- [About this exercise] For this exercise, reproduce the entries below exactly, but only from the line containing "The starting design" through the line containing "structure tokens, strides", both included.

- [Material shown]
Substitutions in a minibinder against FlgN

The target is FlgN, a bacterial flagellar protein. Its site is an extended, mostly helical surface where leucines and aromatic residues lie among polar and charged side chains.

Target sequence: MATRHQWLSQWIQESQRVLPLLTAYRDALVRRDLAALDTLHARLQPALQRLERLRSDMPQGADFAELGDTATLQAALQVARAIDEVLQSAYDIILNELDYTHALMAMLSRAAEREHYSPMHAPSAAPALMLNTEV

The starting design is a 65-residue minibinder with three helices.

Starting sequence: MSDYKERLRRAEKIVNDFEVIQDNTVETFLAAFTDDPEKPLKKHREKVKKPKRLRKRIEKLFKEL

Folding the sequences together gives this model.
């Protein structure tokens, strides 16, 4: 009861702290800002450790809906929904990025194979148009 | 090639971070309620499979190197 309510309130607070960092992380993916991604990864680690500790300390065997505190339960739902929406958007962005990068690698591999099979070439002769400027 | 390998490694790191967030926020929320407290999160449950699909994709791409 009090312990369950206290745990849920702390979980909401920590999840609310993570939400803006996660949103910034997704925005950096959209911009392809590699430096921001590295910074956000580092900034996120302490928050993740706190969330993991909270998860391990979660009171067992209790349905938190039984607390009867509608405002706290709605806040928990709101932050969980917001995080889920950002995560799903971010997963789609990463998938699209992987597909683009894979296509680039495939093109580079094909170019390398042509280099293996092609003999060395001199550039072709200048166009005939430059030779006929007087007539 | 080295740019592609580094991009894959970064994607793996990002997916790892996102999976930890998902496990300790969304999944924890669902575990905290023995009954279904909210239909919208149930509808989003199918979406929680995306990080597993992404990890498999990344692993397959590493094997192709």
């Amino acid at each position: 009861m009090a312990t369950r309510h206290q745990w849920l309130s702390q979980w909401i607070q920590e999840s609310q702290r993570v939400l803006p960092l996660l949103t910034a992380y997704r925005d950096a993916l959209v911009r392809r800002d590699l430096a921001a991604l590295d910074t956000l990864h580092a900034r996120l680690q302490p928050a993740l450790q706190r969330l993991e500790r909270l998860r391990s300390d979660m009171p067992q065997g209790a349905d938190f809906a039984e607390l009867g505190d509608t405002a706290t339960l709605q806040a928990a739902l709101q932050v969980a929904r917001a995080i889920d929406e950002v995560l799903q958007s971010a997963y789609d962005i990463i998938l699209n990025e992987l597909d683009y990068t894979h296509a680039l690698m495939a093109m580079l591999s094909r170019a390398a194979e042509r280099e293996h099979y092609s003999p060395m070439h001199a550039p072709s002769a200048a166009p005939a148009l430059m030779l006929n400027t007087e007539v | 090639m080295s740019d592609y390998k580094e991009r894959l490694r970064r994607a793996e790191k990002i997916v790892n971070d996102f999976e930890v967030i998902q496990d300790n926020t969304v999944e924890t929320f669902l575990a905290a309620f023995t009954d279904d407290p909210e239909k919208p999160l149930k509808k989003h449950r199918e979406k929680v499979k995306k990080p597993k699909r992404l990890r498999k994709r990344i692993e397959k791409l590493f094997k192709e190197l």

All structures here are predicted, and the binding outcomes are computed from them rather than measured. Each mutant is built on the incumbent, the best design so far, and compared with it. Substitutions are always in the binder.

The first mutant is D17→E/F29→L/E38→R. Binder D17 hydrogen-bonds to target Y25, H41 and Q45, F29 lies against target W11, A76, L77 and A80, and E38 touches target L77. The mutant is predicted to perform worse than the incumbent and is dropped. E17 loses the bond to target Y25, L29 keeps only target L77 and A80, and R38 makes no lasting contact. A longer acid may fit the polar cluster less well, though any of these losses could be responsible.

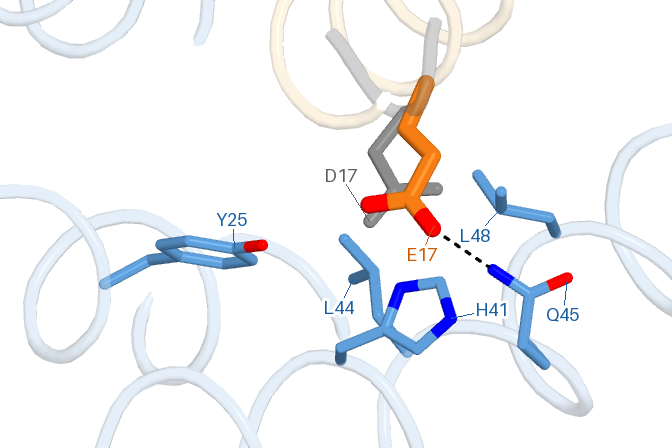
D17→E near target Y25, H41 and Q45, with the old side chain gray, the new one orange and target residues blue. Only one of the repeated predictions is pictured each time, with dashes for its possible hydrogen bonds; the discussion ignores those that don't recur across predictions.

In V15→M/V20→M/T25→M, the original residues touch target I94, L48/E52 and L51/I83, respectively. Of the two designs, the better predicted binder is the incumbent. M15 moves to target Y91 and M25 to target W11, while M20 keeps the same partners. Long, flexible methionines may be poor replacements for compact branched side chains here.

- [Result for this exercise]
The starting design is a 65-residue minibinder with three helices.

Starting sequence: MSDYKERLRRAEKIVNDFEVIQDNTVETFLAAFTDDPEKPLKKHREKVKKPKRLRKRIEKLFKEL

Folding the sequences together gives this model.
């Protein structure tokens, strides 16, 4: 009861702290800002450790809906929904990025194979148009 | 090639971070309620499979190197 309510309130607070960092992380993916991604990864680690500790300390065997505190339960739902929406958007962005990068690698591999099979070439002769400027 | 390998490694790191967030926020929320407290999160449950699909994709791409 009090312990369950206290745990849920702390979980909401920590999840609310993570939400803006996660949103910034997704925005950096959209911009392809590699430096921001590295910074956000580092900034996120302490928050993740706190969330993991909270998860391990979660009171067992209790349905938190039984607390009867509608405002706290709605806040928990709101932050969980917001995080889920950002995560799903971010997963789609990463998938699209992987597909683009894979296509680039495939093109580079094909170019390398042509280099293996092609003999060395001199550039072709200048166009005939430059030779006929007087007539 | 080295740019592609580094991009894959970064994607793996990002997916790892996102999976930890998902496990300790969304999944924890669902575990905290023995009954279904909210239909919208149930509808989003199918979406929680995306990080597993992404990890498999990344692993397959590493094997192709």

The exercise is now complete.